Он пошел через сад, то и дело замечая казачка где-нибудь неподалеку: видно, мальчишке велели смотреть за Иваном Ильичом – нельзя же и вправду помереть, когда получен вызов на завтра. Прогуляв больше часа (ветер с реки был пользителен – выдувал мысли), Иван Ильич крикнул казачку:

– Поди узнай, воротилась ли Прасковья Федоровна.

Прасковьи Федоровны не было, и просить ее по айфону, узнавать, куда она двинула с самого утра, не хотелось. Иван Ильич побродил еще между ровными кустами тутовника, которые сам обрезал дважды в год, потом опять поманил казачка и спросил:

– Чего ты, не устал за мной глядеть?

Казачок смутился:

– Дык сказано глядеть – и гляжу.

– Вот еще, сказано! – фыркнул Иван Ильич. – А ты поди займись делом. Как воротится Прасковья Федоровна, обедать будем.

– А нету дела, – ответил казачок, – покуда барин спали, мы всяких делов переделали.

– Вот и займись тогда чем хочешь.

– Ничем не хочу, – заулыбался казачок, – хочу на вас глядеть.

Ивану Ильичу вспомнился сон: полка с книгами, пруд, летняя кухня. Он опять спросил:

– Чего же ты, всю жизнь на меня глядеть будешь?

– Не-е, всю жизнь не буду, – затряс головой казачок. – Барыня сказали, что вас скоро бессмертным сделают, я тогда в ОМОН пойду.

Иван Ильич засердился:

– Вот и хватит болтать: болтунов в ОМОН не берут.

Прасковья Федоровна вернулась в два: стриженая, с закрашенной сединой. Отобедали, сели на веранде смотреть кино: Иван Ильич любил Тарковского, но сегодня «Иваново детство» казалось ему слишком уж тоскливым. Наконец он не выдержал, цыкнул на проектор – кино растаяло, веранда опустела. Прасковья Федоровна растерялась на секунду, но не спросила и даже виду не подала, что расстроилась, отвернулась в сад и сидела так, пока не позвали полдничать.

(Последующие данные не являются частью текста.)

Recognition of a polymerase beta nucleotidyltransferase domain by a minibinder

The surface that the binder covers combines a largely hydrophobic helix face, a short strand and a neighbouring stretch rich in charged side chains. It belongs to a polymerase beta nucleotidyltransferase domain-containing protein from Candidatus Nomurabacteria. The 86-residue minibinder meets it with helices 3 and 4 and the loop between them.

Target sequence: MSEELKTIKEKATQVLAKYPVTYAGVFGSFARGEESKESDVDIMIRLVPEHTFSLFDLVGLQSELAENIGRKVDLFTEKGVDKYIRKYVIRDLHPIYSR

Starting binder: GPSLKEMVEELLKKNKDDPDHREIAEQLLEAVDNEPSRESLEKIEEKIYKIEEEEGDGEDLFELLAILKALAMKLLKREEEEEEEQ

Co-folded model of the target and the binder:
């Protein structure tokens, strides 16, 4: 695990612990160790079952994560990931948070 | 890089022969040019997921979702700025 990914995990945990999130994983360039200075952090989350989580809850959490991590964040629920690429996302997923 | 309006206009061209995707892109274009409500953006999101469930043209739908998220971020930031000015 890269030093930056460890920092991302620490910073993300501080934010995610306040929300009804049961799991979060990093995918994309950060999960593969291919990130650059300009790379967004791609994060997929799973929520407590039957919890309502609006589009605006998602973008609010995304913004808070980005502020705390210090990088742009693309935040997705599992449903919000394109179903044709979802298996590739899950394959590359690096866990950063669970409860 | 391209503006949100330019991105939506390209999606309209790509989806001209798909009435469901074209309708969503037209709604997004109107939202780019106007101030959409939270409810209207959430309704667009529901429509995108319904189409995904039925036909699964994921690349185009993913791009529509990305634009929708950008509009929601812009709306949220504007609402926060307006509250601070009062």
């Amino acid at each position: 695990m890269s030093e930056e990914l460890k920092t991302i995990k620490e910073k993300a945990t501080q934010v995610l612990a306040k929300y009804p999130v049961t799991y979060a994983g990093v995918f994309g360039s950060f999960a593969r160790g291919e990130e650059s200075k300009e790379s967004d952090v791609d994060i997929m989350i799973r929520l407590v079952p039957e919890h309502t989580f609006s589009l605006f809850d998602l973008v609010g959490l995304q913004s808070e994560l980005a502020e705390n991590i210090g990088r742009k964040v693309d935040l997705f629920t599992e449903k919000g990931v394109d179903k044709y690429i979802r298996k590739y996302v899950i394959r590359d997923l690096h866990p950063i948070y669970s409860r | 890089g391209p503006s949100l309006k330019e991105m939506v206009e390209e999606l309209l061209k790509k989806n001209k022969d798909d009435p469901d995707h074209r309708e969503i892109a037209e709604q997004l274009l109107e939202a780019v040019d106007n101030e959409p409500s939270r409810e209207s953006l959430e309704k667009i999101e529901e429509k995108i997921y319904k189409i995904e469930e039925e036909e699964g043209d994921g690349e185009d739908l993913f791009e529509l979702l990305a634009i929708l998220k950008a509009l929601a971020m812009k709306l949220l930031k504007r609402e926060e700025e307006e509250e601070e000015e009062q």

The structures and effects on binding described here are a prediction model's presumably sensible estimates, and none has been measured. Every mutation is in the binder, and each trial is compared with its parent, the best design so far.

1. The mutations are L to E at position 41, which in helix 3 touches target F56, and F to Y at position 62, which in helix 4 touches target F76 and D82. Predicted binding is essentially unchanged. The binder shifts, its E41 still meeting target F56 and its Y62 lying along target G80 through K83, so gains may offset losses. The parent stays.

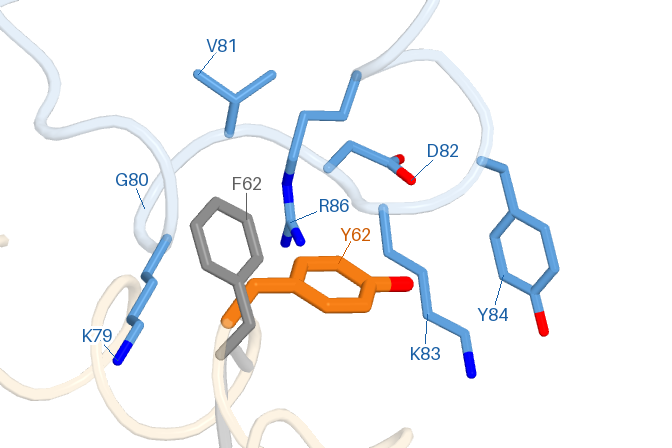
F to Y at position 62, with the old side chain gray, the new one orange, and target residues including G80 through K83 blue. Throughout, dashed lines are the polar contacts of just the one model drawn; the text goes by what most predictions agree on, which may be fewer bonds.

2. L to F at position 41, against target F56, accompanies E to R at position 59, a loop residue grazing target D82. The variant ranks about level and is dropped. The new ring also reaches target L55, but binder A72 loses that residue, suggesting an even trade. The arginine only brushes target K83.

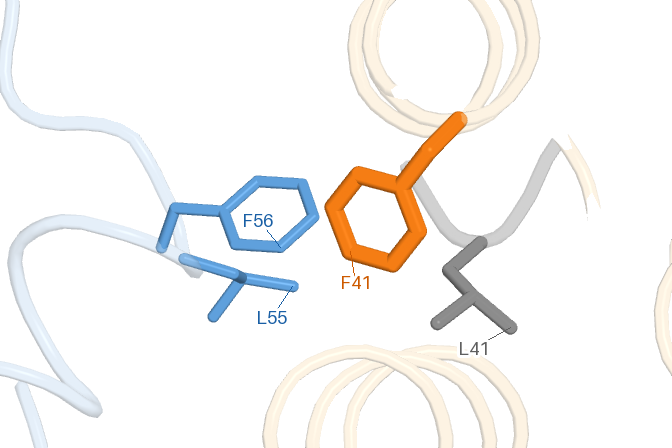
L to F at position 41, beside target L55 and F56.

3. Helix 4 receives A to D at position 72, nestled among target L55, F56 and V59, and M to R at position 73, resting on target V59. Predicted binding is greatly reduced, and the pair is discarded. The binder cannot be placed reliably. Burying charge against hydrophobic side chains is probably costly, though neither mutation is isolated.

Иван Ильич полдничать не пошел, смотрел в никуда и думал, что вот кому-то в ОМОН, а кому-то обрезать тутовник в апреле и сентябре. А кому-то хуже: помирать всю ночь от боли в боку, трижды просвечивать желудок, почти месяц подбирать обезболивающее, потом глотать какие-то трубки, ложиться под лазерный нож и отныне чувствовать жженый запах, идущий, кажется, изнутри, из-под кожи; потом составлять бумаги, просить людей, знакомцев и незнакомых, чтобы помогли с тем-то и вот с тем-то, и наконец ждать, когда вызовут, и, дождавшись, смотреться в крохотный кусочек собственного бессмертия, в маленький красный ярлычок – все это придется делать кому-то, а не ему, не Ивану Ильичу: Ивану Ильичу уже ничего не придется – от этой мысли он вдруг негромко завыл, и на веранду тотчас выскочил казачок.

– Ну-ка, пшел прочь! – неуверенно крикнул ему Иван Ильич.

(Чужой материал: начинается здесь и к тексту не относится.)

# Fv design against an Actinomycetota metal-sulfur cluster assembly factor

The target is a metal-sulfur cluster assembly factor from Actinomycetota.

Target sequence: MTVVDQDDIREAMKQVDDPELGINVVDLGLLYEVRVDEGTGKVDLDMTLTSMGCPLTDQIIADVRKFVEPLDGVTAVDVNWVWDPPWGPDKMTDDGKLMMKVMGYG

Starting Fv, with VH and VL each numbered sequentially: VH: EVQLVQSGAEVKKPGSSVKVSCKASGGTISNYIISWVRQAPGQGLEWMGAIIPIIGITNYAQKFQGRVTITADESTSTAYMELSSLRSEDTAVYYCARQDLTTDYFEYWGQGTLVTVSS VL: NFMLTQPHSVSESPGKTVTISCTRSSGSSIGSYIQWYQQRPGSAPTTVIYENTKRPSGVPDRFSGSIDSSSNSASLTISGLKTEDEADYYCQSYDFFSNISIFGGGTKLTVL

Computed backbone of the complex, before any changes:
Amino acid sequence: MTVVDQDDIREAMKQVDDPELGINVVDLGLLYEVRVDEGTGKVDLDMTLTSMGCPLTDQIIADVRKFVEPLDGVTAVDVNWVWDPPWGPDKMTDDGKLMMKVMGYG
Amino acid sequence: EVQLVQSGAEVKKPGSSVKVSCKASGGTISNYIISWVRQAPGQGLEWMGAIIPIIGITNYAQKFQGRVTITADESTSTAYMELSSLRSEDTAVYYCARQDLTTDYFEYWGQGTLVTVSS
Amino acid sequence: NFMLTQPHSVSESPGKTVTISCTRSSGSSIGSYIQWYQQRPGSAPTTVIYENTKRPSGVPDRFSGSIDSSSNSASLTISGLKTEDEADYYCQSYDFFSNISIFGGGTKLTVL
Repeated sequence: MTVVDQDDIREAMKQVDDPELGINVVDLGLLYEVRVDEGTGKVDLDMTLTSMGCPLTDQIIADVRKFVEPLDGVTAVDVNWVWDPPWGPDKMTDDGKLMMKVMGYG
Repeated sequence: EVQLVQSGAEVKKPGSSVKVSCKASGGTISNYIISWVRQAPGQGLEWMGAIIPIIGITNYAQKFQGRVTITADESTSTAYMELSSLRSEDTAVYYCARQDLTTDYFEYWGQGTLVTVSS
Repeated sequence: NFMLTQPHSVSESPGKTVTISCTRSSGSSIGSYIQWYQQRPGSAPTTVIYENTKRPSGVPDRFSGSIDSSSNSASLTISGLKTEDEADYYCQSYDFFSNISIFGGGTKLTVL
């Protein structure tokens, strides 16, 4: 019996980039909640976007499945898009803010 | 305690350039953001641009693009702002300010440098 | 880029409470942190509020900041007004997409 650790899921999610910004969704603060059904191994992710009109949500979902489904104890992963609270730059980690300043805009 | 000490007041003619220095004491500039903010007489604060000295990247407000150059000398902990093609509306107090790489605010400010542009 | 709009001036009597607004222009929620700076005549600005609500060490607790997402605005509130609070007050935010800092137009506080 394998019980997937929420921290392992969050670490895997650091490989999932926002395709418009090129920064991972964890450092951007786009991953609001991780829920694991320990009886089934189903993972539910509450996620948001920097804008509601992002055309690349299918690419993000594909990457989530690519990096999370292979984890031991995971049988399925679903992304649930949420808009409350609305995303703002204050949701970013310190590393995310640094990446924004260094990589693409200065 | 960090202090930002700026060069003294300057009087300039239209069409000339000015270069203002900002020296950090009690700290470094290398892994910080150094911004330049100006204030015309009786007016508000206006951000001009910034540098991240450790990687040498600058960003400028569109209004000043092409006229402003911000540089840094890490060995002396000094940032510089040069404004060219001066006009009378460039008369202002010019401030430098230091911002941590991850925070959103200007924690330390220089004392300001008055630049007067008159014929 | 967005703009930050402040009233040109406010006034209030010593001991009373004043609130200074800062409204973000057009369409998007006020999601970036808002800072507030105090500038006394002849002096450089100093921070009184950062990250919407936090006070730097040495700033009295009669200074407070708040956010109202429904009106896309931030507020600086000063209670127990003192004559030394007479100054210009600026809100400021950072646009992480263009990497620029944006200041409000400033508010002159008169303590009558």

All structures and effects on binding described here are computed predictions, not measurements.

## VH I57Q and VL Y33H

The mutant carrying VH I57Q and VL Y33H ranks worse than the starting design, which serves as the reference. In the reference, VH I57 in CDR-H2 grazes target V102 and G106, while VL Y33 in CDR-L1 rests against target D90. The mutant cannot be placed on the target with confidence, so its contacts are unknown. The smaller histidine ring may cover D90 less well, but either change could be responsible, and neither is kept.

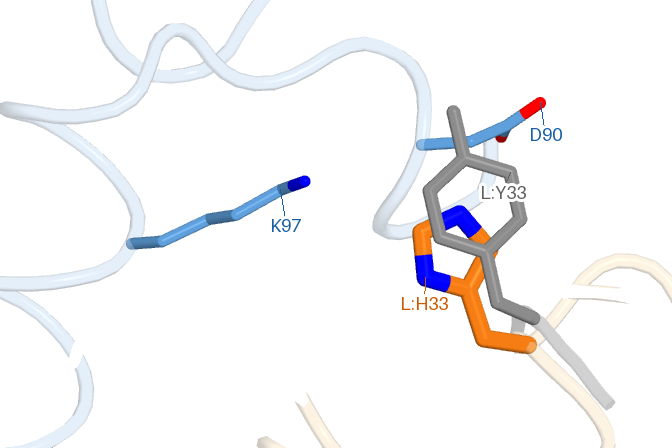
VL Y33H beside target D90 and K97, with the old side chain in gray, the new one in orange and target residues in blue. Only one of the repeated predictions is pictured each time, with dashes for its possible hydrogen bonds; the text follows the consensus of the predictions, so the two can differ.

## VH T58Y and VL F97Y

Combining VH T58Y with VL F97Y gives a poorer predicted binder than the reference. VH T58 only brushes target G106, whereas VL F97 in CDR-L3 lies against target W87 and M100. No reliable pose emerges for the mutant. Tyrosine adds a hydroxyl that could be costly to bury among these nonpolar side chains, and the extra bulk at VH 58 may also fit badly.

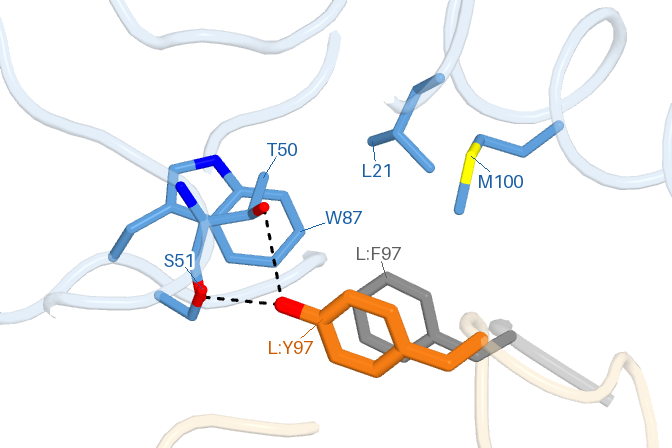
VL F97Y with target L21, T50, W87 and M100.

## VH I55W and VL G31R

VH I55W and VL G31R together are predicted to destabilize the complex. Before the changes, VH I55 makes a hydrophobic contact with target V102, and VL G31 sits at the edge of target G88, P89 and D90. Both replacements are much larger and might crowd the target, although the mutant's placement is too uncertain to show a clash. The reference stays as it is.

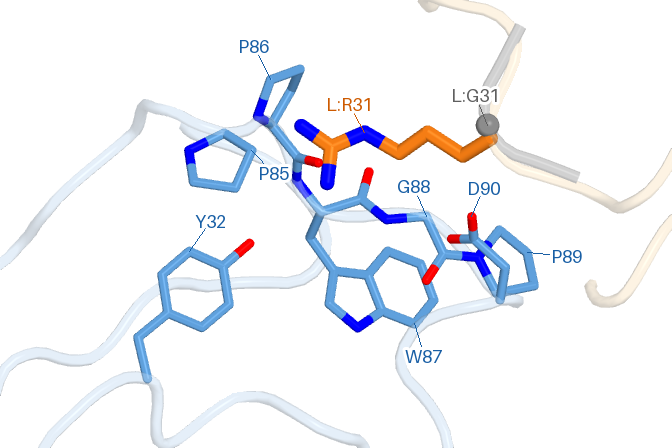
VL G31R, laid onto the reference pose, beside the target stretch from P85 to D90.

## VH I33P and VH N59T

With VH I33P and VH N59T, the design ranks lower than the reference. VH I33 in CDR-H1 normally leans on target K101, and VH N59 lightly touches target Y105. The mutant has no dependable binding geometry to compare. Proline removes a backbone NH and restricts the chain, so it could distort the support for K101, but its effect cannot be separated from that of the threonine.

Казачок пропал, но позвал Прасковью Федоровну. Она села рядом, стала гладить Ивану Ильичу затылок, рассказывая про вчерашнюю службу в Липках, про рецепт блинов по-польски, про нового цирюльника на краю Москвы.

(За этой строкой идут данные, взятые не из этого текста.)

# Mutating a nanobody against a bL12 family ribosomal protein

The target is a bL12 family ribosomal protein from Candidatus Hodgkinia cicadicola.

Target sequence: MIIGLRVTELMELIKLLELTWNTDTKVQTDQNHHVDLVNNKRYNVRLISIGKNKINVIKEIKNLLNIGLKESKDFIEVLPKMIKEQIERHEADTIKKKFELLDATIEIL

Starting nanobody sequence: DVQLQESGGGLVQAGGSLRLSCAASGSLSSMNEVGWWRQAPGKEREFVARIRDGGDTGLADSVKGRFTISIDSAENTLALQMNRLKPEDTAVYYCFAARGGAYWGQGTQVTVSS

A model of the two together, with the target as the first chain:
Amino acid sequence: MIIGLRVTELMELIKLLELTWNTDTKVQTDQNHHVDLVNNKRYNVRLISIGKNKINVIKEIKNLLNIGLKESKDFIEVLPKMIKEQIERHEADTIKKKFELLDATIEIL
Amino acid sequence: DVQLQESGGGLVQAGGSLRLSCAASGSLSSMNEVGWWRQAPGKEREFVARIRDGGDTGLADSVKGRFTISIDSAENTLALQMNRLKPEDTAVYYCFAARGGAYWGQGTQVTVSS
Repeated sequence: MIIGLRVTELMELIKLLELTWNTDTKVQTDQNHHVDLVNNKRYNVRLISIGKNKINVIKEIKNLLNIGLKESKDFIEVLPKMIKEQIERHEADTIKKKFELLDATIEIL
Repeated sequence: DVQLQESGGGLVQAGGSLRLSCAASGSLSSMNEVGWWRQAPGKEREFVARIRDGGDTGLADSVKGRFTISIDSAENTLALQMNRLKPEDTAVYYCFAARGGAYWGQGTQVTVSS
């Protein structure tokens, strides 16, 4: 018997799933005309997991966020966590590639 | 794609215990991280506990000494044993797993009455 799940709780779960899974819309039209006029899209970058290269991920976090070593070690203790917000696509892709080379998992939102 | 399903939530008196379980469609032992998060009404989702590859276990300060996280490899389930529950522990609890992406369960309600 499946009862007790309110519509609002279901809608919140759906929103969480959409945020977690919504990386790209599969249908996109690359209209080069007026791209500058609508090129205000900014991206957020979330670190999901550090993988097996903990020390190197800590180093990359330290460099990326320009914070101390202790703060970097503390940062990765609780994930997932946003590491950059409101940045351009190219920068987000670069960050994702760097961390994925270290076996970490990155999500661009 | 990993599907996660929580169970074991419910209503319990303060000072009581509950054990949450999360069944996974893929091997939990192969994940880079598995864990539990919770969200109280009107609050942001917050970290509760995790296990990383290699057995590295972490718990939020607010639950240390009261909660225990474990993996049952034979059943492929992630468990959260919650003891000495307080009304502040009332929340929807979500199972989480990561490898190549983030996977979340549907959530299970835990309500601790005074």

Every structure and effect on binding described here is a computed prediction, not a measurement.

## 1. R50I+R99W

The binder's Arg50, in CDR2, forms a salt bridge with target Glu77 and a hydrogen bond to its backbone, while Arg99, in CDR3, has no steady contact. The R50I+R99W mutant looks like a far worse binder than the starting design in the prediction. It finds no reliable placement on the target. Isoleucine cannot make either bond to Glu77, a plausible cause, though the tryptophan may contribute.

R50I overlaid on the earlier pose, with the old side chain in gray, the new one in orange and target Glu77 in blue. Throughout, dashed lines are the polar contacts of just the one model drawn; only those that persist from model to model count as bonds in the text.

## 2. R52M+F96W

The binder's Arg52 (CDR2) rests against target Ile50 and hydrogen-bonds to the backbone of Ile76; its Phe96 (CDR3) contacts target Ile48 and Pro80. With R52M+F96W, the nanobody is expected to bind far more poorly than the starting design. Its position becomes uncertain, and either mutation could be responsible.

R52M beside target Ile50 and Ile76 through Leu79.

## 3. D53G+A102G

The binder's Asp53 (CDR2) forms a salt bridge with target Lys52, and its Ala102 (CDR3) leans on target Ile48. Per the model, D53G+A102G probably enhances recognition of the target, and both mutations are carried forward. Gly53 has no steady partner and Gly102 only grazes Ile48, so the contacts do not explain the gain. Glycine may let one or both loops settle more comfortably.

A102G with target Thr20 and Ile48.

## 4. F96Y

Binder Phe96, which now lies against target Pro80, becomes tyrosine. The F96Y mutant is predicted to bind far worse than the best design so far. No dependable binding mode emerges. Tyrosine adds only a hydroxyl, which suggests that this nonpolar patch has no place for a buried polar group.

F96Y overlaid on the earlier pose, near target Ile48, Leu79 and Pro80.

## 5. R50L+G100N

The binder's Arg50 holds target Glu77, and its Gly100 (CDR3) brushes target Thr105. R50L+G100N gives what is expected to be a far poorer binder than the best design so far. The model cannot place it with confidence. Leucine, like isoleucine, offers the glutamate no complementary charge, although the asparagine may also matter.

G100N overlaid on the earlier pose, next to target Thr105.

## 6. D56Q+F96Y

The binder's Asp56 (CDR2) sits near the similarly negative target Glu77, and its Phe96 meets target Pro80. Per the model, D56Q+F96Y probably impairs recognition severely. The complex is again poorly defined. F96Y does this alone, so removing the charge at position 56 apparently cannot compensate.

– Это где же? – спросил вдруг Иван Ильич.

– Через Оку переехать – тут и будет, – ответила Прасковья Федоровна. – На Серпуховском затоне.

Ночью снова сны, наутро мысли – обо всем подряд, вперемешку: о тутовнике, об электричках из детства, о Тарковском. Полвосьмого у ворот поставился извозчик; Иван Ильич все вошкался с левым чулком – придирчиво расправлял его на ноге, от щиколотки к колену, от щиколотки…

– Поспешил бы, – сказала Прасковья Федоровна, уже одетая, – на Симферопольском, поди, пробки.

Но Симферопольское мелькнуло быстро, и на Варшавском почти не стояли – только в Пятое кольцо с трудом вклинились, но по кольцу поехали с ветерком. «Экое бл…ство, – сказал себе Иван Ильич, – еще с час прожду, пока вызовут». Прасковья Федоровна все говорила что-то извозчику – неуместное, неумное: где повернуть, в каком часу будет дождь, когда поднимут прайс на парковку; Иван Ильич не смотрел на жену и мечтал вдобавок не слышать.